Dataset items:
———

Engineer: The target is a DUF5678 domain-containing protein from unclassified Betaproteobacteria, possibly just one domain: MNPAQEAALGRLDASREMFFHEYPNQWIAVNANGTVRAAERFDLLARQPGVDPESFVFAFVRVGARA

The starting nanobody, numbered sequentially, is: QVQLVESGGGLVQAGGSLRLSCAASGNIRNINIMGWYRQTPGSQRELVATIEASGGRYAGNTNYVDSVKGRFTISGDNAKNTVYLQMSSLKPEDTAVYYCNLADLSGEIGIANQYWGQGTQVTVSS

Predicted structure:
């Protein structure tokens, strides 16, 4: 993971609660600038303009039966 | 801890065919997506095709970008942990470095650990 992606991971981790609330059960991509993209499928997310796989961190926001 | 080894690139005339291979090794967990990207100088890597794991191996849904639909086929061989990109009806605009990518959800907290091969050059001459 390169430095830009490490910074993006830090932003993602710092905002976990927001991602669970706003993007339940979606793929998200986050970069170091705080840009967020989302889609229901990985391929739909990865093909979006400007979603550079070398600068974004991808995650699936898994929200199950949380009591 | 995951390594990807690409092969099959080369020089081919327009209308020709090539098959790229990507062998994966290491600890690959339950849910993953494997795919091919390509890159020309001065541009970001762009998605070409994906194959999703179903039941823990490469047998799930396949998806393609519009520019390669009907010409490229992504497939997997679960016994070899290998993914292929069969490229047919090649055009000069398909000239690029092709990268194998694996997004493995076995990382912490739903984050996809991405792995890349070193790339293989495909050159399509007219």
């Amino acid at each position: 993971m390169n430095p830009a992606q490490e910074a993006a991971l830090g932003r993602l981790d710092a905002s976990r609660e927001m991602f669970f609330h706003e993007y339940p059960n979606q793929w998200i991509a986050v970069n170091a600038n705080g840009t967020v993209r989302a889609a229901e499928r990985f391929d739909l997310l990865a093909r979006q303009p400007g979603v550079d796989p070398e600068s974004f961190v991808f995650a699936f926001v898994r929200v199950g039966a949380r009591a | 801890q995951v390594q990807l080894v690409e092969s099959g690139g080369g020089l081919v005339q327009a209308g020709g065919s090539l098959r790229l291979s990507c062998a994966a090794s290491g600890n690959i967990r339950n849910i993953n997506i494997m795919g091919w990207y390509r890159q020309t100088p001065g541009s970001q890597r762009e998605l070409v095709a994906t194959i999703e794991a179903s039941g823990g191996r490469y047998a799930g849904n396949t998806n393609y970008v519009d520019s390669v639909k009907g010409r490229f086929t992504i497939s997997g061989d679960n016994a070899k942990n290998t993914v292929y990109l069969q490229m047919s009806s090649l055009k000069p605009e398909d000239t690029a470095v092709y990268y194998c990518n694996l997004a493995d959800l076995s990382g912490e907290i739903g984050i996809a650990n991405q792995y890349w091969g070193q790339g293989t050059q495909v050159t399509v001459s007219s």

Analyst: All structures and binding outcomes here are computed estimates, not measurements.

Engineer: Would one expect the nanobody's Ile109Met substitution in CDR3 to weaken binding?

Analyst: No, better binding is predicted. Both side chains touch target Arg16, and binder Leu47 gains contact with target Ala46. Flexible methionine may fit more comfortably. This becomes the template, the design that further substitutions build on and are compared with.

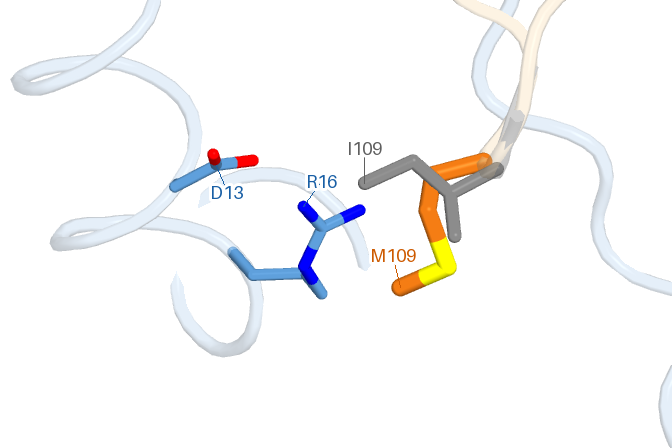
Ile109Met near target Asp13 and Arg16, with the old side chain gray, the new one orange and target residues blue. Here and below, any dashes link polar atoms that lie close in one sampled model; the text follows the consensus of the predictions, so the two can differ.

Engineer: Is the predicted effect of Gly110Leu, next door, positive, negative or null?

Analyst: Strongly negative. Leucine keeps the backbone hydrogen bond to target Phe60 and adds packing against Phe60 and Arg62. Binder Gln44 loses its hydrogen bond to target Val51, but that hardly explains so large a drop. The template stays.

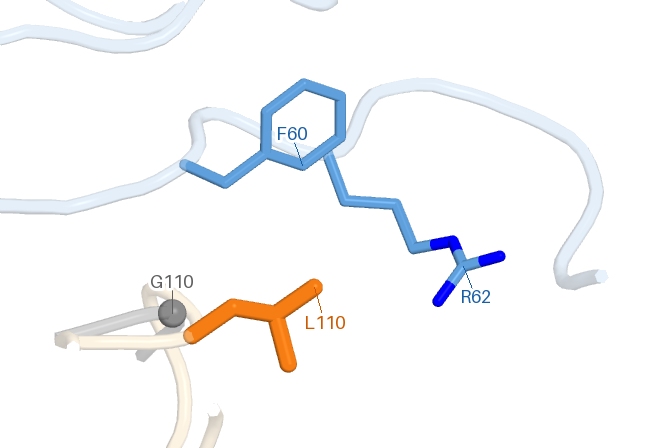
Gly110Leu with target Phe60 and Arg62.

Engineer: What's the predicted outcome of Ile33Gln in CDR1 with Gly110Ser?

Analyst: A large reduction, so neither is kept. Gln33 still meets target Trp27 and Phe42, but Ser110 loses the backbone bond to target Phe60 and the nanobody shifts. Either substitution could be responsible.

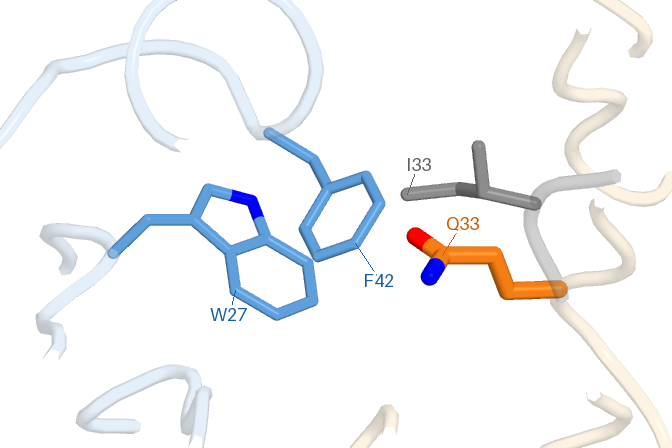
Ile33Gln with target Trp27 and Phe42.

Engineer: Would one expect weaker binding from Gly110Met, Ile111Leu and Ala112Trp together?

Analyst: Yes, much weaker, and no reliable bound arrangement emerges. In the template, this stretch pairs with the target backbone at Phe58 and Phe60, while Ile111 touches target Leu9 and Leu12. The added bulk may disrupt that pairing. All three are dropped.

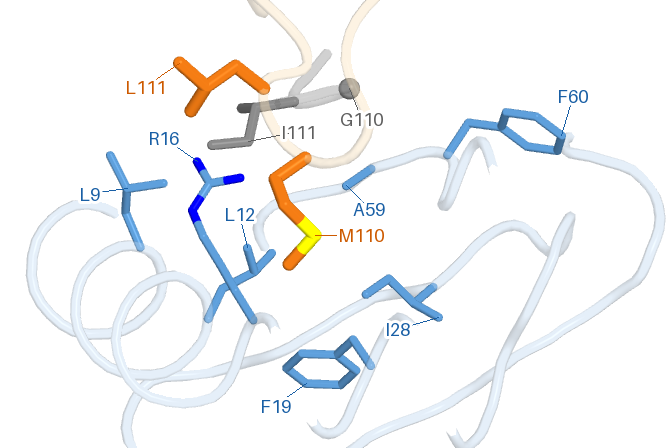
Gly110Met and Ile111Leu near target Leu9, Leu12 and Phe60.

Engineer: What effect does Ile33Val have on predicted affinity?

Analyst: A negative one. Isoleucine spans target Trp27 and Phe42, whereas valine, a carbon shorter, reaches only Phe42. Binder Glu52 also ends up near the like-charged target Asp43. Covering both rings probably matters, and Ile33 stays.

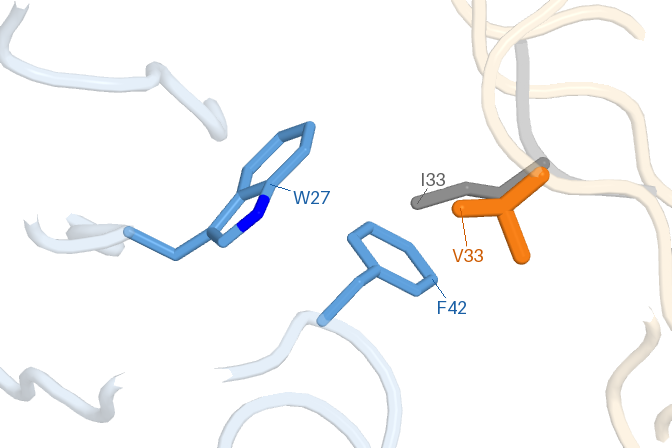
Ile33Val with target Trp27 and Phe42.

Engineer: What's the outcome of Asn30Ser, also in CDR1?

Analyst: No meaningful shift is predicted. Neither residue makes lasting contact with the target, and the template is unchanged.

———

In the entries above, find every line holding the word "expect" and copy it out.

Engineer: Would one expect the nanobody's Ile109Met substitution in CDR3 to weaken binding?
Engineer: Would one expect weaker binding from Gly110Met, Ile111Leu and Ala112Trp together?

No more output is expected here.